Actualité politique et juridique de l’égalité PDF

Actualité politique et juridique de l’égalité PDF

En pratique : Quelles actualité politique et juridique de l’égalité PDF sont attendues ? Ces règles abstraites et obligatoires indiquent ce qui  doit être fait .


Egalité politique des femmes et des hommes, l’égalité dans les formes nouvelles de couple , droit égal de pratiquer un culte, droit égal à l’éducation, égalité d’accès au service public, égalité devant la justice, droit à l’autonomie locale dans l’unité de la république, voilà certaines des questions dont traite ce livre. Elles illustrent la difficulté qu’il y a encore aujourd’hui à lire et traduire le principe, cher à nous tous, selon lequel la loi est la même pour tous.

La société établit des règles destinées à régir son fonctionnement et à organiser les relations, économiques ou politiques, des personnes physiques qui la composent. Le droit se distingue des règles morales et de politesse par l’intervention possible d’une sanction positive prévue et attachée à la règle de droit. L’étude du droit pose des questions récurrentes, quant à l’égalité, la justice, la sûreté. Anatole France écrit quant à lui, en 1894 :  La loi, dans un grand souci d’égalité, interdit aux riches comme aux pauvres de coucher sous les ponts, de mendier dans les rues et de voler du pain. Les sources d’exception qui expriment et créent une légitimité de rupture à l’exemple de mouvement de revendication, révolution, démonstration de force, etc.

Les sources institutionnelles sont celles qui rendent concrète l’existence du droit, ce sont les trois pouvoirs classiques qui existent dans l’État : le pouvoir législatif, judiciaire et exécutif. Ils sont appelés à donner matériellement naissance au droit. Les sources documentaires du droit national qui émanent de tous procédés par lesquels le droit s’exprime. Ainsi la loi, les règlements, la coutume, les codes, les publications parues dans les Journaux Officiels, etc.

La jurisprudence, les principes généraux du droit formulés notamment par la doctrine ne sont que partiellement reconnues comme des sources du droit. Aux sources du droit correspond une hiérarchie des normes qui établit la place des normes dans l’ordre juridique. Le droit européen a un rôle de plus en plus important. D’autres sciences humaines s’intéressent au droit mais avec une approche non strictement juridique. L’analyse économique du droit cherche la raison d’être des institutions juridiques en faisant appel à des concepts empruntés à la science économique.

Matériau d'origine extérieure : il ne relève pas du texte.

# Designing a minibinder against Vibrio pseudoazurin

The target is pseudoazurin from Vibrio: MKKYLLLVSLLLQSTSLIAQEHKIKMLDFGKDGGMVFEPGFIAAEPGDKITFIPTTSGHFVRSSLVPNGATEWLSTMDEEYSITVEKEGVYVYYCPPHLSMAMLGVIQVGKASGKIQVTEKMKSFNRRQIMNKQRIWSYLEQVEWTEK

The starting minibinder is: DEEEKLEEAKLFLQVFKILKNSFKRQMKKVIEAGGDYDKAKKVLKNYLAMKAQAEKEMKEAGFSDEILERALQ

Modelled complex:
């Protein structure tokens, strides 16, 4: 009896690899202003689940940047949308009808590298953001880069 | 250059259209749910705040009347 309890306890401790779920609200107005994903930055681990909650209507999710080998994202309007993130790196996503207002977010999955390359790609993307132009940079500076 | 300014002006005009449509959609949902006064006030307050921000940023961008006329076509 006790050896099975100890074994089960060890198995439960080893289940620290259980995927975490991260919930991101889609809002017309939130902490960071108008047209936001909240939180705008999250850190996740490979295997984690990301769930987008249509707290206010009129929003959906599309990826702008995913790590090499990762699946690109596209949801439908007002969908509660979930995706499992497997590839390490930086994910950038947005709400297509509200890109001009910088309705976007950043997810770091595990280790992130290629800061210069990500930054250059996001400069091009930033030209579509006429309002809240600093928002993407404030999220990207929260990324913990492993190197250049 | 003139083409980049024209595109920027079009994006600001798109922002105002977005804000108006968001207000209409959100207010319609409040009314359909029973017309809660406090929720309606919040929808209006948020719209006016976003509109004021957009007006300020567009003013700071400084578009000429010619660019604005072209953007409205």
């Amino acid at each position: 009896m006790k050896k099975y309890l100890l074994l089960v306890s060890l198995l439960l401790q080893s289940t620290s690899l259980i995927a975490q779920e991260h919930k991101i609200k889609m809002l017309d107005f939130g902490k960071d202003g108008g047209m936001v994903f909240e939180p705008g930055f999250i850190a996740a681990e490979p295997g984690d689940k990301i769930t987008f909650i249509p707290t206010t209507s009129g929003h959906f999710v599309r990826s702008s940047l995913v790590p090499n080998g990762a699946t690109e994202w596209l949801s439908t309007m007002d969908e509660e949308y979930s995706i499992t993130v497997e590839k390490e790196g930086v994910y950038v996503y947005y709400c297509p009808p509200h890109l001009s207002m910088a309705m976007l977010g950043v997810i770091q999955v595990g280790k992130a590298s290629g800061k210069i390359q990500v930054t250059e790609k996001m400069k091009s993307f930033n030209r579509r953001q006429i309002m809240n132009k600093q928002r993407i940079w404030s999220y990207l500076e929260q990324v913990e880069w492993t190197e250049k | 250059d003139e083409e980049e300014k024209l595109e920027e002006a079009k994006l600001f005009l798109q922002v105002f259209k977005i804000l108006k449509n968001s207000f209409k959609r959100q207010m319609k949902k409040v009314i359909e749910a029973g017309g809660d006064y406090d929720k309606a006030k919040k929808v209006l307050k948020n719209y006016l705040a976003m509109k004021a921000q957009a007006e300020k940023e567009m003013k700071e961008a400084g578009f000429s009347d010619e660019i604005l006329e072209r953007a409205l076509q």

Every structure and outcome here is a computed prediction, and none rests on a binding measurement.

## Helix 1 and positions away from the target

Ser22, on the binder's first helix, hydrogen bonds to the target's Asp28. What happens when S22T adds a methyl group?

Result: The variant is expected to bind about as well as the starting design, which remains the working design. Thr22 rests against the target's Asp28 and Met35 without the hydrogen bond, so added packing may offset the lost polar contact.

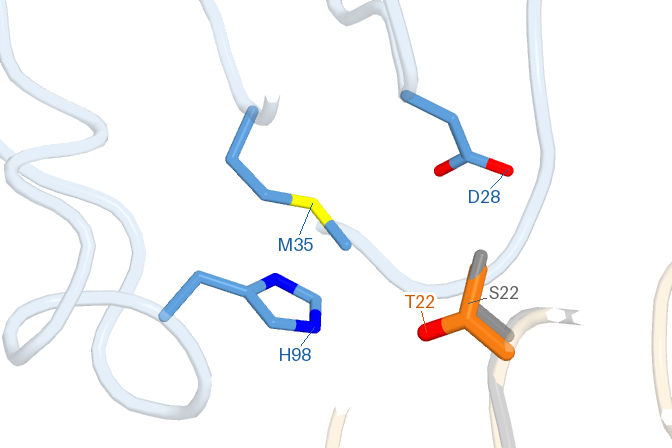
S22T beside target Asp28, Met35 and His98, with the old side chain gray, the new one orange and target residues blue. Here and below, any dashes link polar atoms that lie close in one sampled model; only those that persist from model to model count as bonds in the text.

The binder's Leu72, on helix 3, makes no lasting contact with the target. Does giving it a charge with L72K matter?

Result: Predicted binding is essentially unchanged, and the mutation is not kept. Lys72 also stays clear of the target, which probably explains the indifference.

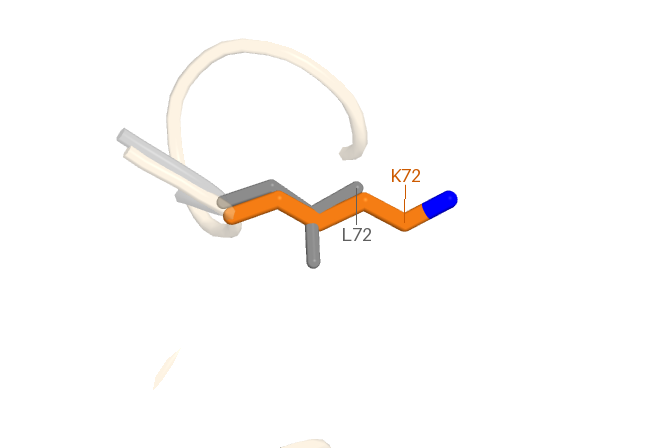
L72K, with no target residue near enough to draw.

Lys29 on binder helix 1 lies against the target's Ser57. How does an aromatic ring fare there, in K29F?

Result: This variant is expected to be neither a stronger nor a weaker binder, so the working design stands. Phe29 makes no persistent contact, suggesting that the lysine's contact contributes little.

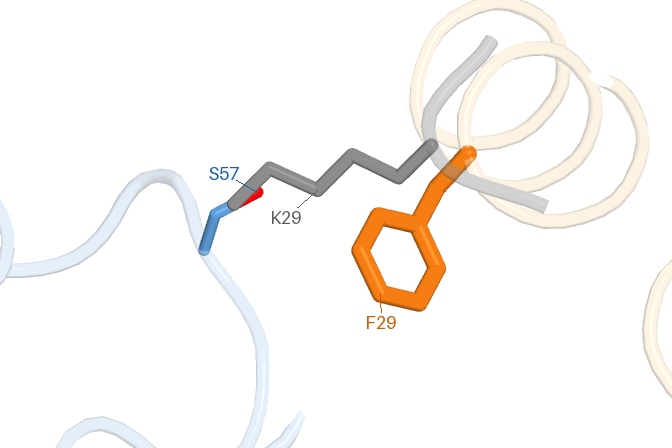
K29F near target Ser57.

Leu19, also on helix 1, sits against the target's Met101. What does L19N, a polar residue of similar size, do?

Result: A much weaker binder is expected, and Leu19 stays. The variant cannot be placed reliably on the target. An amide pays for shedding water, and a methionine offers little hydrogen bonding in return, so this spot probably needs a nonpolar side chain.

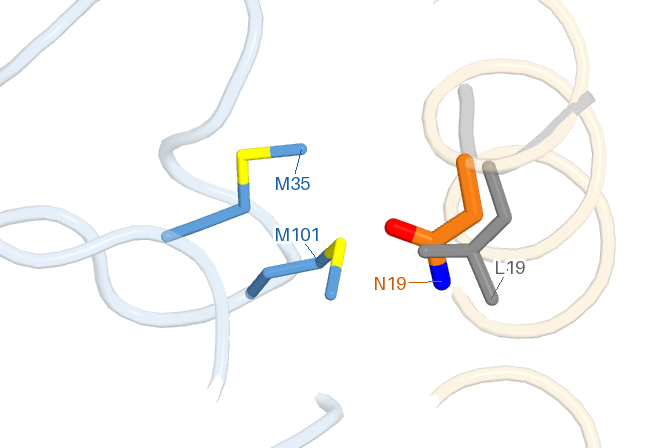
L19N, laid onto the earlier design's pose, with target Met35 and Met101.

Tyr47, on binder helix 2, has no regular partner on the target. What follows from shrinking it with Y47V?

La sociologie du droit étudie le droit en tant que phénomène social. La philosophie du droit étudie les fondements et la définition de notions juridiques comme le droit, la loi ou l’État. L’histoire du droit étudie le droit dans la perspective historique avec ses constances et son évolution. L’anthropologie juridique étudie les phénomènes juridiques avec une approche culturelle, sociale et symbolique. La géographie du droit étudie le droit dans ses rapports avec l’espace au sein duquel il évolue. Le droit est un phénomène social constant, qui se crée ou se recrée de façon naturelle dès que deux individus sont réunis. La création ou l’élaboration de règles, qui ne soient fondées ni sur des considérations morales, ni religieuses, est un phénomène qui se retrouve dans chaque société, considérée développée ou non.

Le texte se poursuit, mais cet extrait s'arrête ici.